WHAT YOU NEED TO DO.
Show me each line of the listing below where the word "leucine" appears.

SUPPLIED MATERIAL.
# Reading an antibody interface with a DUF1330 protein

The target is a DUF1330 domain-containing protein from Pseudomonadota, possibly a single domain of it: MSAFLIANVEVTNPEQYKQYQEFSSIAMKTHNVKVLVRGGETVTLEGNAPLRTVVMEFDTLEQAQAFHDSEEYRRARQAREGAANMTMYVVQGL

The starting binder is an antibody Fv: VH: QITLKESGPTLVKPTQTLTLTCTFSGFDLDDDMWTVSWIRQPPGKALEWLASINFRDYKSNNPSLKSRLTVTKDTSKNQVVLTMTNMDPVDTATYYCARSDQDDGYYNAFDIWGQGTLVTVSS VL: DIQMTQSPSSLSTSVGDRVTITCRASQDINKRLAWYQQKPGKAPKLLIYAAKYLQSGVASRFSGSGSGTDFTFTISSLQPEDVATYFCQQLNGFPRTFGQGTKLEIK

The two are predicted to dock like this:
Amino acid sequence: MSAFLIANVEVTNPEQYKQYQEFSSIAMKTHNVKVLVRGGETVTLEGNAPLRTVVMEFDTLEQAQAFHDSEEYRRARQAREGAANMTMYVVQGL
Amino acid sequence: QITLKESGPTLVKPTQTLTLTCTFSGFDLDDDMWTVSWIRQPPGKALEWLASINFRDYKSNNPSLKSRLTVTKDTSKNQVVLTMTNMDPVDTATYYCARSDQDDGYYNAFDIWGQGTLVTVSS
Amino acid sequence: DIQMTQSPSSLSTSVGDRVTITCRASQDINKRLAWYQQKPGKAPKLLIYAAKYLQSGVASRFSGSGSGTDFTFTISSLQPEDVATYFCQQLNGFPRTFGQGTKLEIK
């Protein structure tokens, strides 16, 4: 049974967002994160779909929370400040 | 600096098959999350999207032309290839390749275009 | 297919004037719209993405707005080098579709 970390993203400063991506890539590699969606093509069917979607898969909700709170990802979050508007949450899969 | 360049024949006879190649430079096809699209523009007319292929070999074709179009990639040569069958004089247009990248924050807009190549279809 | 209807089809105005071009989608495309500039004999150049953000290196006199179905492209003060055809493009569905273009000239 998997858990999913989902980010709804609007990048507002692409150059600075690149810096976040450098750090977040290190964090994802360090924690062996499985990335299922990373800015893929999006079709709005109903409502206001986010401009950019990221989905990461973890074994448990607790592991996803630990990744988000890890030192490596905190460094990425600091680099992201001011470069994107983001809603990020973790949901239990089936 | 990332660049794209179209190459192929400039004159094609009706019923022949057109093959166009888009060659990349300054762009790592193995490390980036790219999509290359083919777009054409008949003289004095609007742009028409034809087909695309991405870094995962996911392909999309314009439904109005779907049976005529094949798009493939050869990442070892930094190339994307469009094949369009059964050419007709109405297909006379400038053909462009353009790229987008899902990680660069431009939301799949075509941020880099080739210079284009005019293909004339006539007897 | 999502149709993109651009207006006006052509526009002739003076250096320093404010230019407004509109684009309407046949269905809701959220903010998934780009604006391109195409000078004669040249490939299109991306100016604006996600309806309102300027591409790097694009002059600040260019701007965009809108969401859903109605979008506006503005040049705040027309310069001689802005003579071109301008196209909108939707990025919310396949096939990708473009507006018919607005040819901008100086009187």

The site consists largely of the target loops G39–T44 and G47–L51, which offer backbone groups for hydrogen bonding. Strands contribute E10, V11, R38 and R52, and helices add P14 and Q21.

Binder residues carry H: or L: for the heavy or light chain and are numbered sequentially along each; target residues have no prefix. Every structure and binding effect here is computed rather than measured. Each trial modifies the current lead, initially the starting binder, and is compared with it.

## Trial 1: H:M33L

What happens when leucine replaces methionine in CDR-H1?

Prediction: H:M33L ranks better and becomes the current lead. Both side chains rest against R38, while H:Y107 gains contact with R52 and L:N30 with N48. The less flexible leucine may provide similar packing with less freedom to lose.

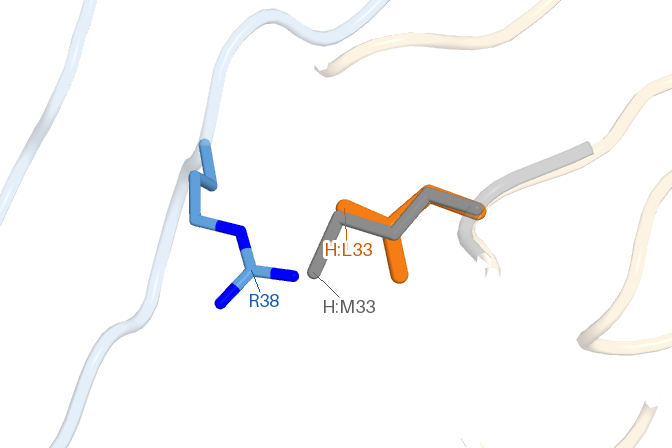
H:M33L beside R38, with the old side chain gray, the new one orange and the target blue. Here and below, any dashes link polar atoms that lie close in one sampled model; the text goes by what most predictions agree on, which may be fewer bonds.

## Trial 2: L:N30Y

RESPONSE.
What happens when leucine replaces methionine in CDR-H1?
Prediction: H:M33L ranks better and becomes the current lead. Both side chains rest against R38, while H:Y107 gains contact with R52 and L:N30 with N48. The less flexible leucine may provide similar packing with less freedom to lose.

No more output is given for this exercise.